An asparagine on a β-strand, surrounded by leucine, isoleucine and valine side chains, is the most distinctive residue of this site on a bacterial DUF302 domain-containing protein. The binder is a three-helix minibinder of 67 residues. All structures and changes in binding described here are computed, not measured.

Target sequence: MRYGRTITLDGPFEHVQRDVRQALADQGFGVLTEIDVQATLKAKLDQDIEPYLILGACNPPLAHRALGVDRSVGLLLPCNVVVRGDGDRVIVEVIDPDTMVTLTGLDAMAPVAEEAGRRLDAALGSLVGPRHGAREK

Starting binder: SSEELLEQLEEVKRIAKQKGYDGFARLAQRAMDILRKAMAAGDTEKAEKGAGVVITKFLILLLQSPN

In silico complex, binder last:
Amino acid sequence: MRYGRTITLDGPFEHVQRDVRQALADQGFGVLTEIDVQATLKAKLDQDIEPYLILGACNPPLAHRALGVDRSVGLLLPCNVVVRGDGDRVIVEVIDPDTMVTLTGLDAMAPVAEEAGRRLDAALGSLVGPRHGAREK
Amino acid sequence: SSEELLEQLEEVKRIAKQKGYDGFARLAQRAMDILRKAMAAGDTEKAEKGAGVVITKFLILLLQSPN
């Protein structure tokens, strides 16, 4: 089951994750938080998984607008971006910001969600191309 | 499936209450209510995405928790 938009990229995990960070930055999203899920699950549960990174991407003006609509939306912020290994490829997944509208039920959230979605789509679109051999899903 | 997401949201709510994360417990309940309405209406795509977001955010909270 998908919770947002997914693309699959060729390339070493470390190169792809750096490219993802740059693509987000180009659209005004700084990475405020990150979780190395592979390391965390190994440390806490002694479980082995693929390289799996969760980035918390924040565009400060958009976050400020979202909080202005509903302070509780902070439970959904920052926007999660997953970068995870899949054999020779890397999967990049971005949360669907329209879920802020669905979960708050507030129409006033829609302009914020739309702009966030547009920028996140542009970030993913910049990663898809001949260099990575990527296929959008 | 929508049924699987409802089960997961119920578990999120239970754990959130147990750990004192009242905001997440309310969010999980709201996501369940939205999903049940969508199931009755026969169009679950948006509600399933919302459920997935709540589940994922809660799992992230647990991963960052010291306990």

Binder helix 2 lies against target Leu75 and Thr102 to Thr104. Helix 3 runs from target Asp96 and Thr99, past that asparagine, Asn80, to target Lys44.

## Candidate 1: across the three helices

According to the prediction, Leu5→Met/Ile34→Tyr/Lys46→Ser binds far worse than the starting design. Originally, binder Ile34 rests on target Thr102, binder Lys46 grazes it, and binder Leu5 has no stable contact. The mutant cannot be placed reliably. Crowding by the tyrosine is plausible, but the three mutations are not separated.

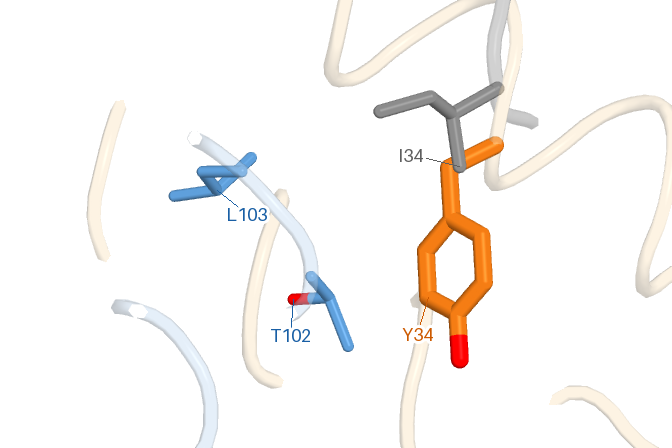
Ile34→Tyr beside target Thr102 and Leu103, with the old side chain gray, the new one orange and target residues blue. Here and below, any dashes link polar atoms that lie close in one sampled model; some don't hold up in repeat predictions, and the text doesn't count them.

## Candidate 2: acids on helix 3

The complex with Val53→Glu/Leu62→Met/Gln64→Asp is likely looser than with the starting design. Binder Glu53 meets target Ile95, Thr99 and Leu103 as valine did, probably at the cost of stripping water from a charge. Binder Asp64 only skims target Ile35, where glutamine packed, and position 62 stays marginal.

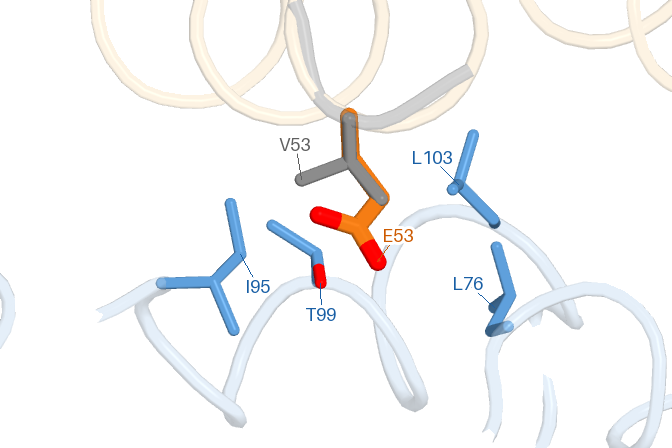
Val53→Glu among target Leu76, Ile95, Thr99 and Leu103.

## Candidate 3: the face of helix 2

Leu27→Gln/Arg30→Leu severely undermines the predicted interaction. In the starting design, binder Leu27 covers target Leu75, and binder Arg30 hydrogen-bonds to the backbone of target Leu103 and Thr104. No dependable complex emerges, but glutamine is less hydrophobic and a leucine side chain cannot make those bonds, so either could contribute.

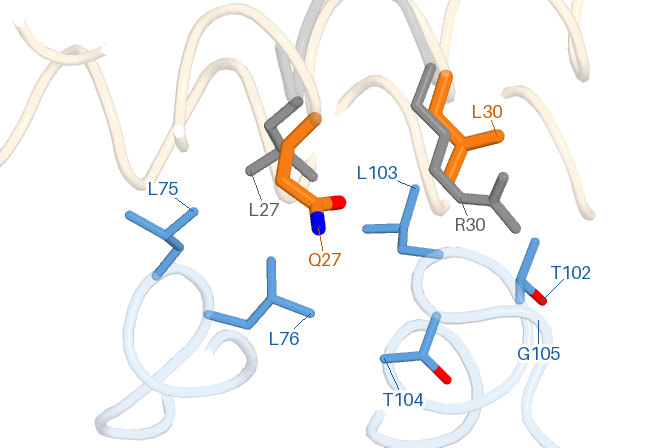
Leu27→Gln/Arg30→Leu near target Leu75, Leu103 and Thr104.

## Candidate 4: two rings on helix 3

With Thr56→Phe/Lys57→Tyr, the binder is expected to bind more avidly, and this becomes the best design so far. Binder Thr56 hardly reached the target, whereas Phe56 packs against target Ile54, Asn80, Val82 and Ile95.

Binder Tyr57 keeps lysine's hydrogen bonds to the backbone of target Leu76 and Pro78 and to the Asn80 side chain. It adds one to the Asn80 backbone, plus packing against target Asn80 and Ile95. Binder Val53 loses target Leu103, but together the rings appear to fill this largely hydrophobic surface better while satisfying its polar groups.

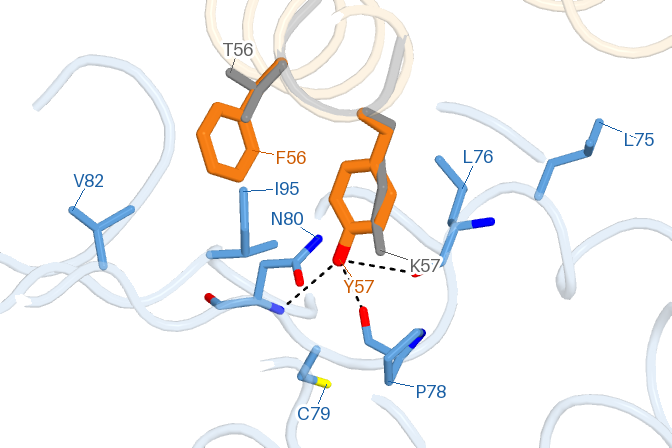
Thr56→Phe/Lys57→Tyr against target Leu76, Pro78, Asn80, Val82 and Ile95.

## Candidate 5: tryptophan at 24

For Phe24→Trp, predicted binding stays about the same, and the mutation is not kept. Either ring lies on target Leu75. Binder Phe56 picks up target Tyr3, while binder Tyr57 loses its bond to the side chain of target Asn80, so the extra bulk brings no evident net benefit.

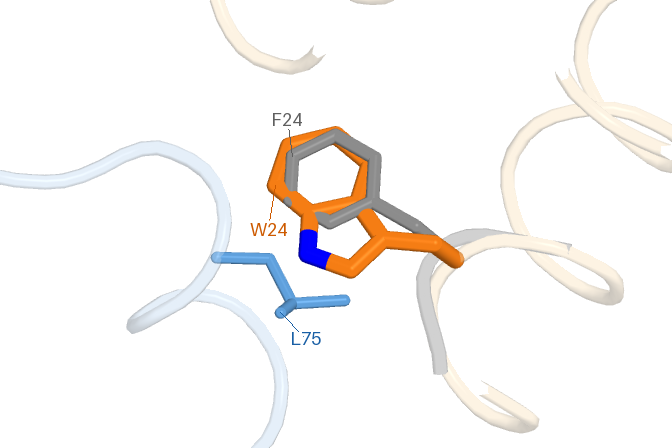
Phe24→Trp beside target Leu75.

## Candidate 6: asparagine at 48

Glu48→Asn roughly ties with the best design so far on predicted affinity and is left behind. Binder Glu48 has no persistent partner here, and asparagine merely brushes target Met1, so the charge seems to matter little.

**EXERCISE GOAL:**
In the copy, include exactly the lines from the one with "For Phe24→Trp, predicted" through the final line of the data, both ends included, and no pictures.

**ANSWER SECTION:**
For Phe24→Trp, predicted binding stays about the same, and the mutation is not kept. Either ring lies on target Leu75. Binder Phe56 picks up target Tyr3, while binder Tyr57 loses its bond to the side chain of target Asn80, so the extra bulk brings no evident net benefit.

Phe24→Trp beside target Leu75.

## Candidate 6: asparagine at 48

Glu48→Asn roughly ties with the best design so far on predicted affinity and is left behind. Binder Glu48 has no persistent partner here, and asparagine merely brushes target Met1, so the charge seems to matter little.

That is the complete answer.